# [Record extracts]
---

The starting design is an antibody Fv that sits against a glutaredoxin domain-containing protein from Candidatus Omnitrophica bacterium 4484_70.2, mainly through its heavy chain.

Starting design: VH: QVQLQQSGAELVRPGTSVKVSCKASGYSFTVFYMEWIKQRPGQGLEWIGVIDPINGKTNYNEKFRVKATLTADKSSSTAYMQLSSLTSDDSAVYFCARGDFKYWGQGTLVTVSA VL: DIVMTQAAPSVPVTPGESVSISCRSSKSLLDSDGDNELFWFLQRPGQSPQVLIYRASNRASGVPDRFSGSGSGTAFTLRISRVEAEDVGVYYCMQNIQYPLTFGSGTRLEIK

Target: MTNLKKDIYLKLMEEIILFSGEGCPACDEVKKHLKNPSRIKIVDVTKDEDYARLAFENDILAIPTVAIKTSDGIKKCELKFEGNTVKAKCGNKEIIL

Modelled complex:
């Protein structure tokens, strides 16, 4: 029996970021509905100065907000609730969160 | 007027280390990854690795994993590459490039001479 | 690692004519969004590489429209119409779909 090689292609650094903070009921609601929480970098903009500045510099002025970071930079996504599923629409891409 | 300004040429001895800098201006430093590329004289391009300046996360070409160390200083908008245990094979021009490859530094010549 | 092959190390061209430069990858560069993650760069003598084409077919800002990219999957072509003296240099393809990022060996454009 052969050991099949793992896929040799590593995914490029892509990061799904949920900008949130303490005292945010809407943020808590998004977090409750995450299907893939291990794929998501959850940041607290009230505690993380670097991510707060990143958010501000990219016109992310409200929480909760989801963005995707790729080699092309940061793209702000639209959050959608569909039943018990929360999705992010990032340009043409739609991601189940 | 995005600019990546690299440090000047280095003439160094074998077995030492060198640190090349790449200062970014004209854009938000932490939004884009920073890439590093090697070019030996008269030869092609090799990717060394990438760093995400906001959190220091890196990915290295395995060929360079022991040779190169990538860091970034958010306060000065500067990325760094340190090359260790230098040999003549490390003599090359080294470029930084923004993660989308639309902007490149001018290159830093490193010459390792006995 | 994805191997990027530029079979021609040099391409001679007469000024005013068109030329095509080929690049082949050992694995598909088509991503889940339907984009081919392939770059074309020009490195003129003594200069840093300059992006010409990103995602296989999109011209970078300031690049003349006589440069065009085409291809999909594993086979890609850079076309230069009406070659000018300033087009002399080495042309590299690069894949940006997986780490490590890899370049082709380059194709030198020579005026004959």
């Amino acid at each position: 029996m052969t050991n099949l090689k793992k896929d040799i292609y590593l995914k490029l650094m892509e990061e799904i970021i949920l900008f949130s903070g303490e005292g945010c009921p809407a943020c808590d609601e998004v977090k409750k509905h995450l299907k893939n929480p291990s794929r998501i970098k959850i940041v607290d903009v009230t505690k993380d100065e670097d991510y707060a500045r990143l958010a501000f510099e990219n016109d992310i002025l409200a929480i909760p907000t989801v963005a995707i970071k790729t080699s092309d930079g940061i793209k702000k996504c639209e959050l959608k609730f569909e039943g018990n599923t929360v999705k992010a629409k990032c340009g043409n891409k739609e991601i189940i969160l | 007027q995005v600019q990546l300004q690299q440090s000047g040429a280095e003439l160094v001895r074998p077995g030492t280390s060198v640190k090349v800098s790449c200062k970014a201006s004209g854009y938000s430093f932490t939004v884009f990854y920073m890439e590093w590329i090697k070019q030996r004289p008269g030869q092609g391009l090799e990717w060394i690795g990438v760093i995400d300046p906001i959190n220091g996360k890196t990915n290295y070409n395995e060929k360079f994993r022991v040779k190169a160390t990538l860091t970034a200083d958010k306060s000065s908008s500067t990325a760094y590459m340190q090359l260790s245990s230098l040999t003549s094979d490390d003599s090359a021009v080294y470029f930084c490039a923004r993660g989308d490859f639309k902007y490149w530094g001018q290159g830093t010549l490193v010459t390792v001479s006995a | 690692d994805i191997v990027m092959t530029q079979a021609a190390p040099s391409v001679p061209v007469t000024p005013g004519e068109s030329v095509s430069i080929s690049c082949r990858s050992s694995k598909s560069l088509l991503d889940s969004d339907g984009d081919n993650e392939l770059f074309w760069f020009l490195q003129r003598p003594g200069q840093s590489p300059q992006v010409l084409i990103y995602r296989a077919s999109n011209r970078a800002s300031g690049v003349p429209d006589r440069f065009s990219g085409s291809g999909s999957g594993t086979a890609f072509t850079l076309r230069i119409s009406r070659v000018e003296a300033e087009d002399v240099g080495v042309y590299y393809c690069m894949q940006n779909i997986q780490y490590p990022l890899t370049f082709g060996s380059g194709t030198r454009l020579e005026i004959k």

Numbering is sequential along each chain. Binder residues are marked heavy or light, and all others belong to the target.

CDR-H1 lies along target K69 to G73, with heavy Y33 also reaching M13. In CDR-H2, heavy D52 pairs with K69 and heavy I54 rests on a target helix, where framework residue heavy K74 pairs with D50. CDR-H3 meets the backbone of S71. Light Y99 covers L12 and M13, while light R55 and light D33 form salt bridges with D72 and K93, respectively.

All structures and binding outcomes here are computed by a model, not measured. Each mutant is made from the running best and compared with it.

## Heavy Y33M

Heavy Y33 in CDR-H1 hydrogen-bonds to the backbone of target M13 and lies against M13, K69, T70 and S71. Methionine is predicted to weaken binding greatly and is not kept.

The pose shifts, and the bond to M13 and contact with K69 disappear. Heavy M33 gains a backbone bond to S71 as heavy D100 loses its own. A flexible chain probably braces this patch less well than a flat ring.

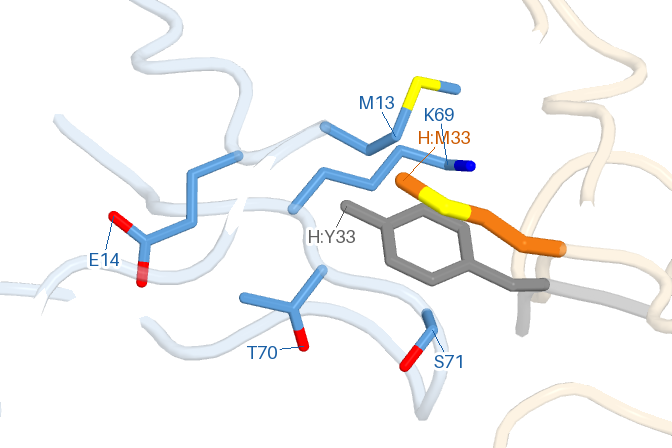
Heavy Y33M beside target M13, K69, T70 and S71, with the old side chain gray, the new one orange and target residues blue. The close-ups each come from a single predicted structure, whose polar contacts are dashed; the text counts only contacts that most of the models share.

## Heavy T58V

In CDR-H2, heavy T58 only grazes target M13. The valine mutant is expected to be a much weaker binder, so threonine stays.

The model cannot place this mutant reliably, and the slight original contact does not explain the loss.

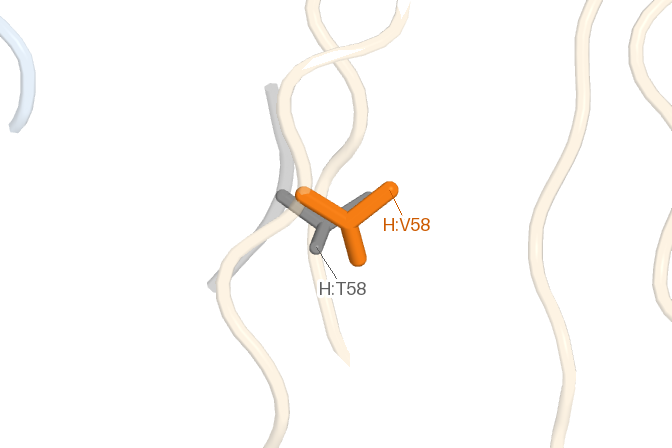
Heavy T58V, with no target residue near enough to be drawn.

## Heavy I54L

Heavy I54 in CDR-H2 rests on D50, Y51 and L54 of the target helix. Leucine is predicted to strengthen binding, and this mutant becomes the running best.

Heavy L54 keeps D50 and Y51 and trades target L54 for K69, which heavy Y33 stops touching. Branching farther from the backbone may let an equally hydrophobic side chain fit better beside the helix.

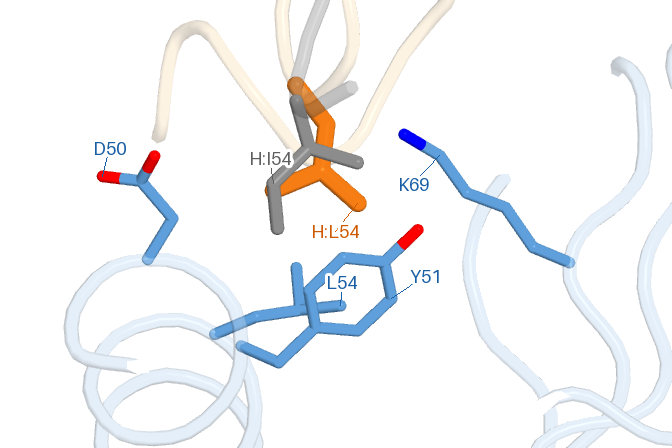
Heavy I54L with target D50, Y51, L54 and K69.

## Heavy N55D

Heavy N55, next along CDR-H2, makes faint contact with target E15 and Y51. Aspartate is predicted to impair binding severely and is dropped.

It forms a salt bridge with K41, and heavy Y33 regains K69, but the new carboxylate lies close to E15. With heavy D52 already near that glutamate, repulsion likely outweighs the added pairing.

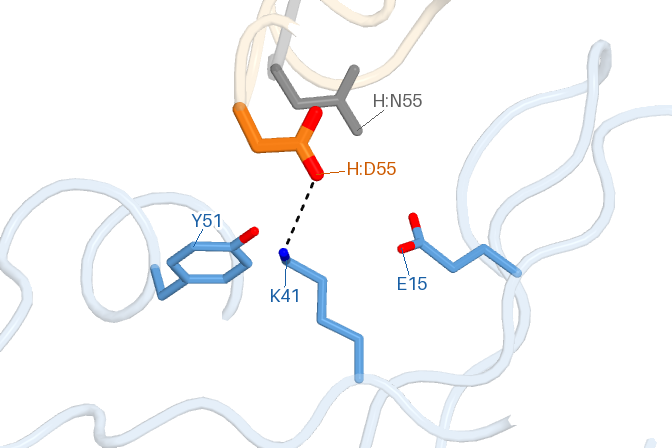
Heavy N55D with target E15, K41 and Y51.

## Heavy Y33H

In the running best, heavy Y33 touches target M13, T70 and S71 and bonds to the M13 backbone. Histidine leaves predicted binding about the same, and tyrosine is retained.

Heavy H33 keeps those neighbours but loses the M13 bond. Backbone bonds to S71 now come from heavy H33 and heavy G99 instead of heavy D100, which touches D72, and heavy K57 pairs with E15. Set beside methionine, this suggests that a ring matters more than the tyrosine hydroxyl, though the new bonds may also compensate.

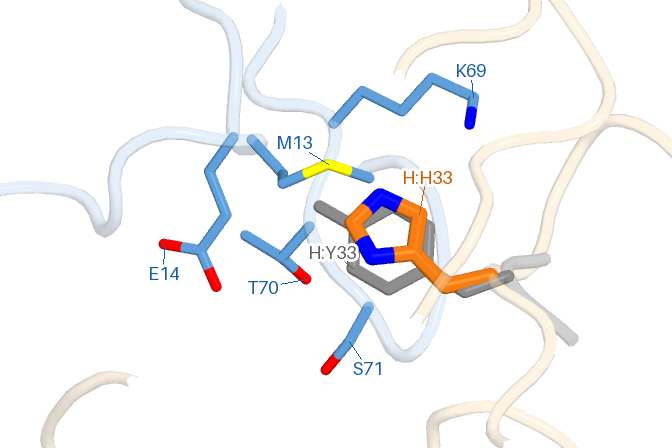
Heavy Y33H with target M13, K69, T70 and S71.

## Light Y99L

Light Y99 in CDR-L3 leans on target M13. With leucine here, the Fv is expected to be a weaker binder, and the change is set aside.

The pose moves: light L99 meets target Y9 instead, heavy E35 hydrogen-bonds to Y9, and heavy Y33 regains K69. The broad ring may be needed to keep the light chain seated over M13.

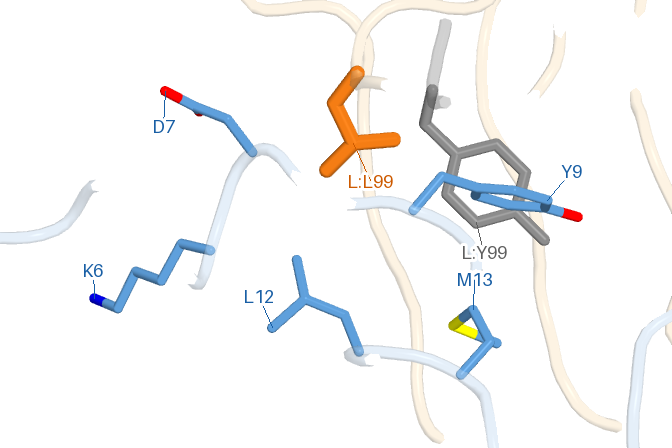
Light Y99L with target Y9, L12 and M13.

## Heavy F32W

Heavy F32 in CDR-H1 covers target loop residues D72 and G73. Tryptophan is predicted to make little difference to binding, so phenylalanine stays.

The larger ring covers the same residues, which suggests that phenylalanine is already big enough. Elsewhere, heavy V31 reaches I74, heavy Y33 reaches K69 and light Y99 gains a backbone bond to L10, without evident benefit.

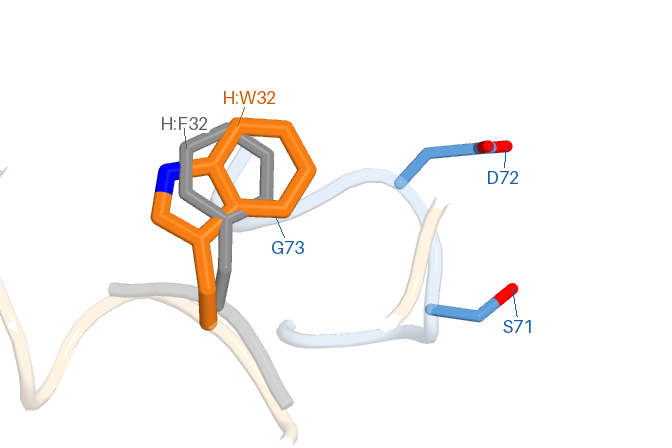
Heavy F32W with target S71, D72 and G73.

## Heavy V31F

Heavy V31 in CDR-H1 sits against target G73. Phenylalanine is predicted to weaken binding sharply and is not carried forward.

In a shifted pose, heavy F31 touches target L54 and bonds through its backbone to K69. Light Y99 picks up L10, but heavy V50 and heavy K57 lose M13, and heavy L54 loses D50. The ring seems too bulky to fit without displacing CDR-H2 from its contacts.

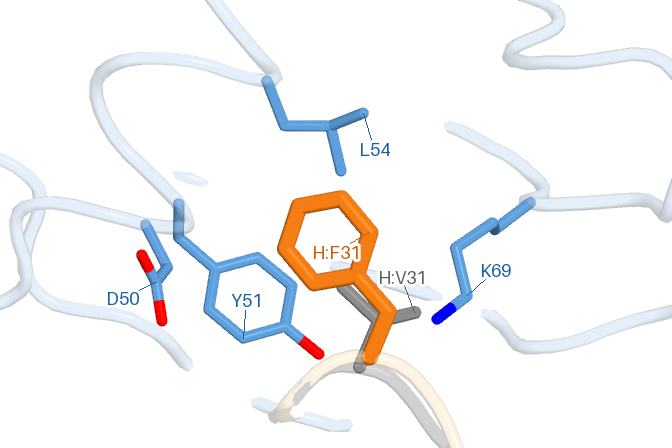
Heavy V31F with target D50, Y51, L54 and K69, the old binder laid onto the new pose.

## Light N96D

---

# [What you have to do]
Pictures excluded, reproduce only the part above that opens with the line holding "The model cannot" and closes with the line holding "Heavy N55, next", exactly as written.

# [Your solution]
The model cannot place this mutant reliably, and the slight original contact does not explain the loss.

Heavy T58V, with no target residue near enough to be drawn.

## Heavy I54L

Heavy I54 in CDR-H2 rests on D50, Y51 and L54 of the target helix. Leucine is predicted to strengthen binding, and this mutant becomes the running best.

Heavy L54 keeps D50 and Y51 and trades target L54 for K69, which heavy Y33 stops touching. Branching farther from the backbone may let an equally hydrophobic side chain fit better beside the helix.

Heavy I54L with target D50, Y51, L54 and K69.

## Heavy N55D

Heavy N55, next along CDR-H2, makes faint contact with target E15 and Y51. Aspartate is predicted to impair binding severely and is dropped.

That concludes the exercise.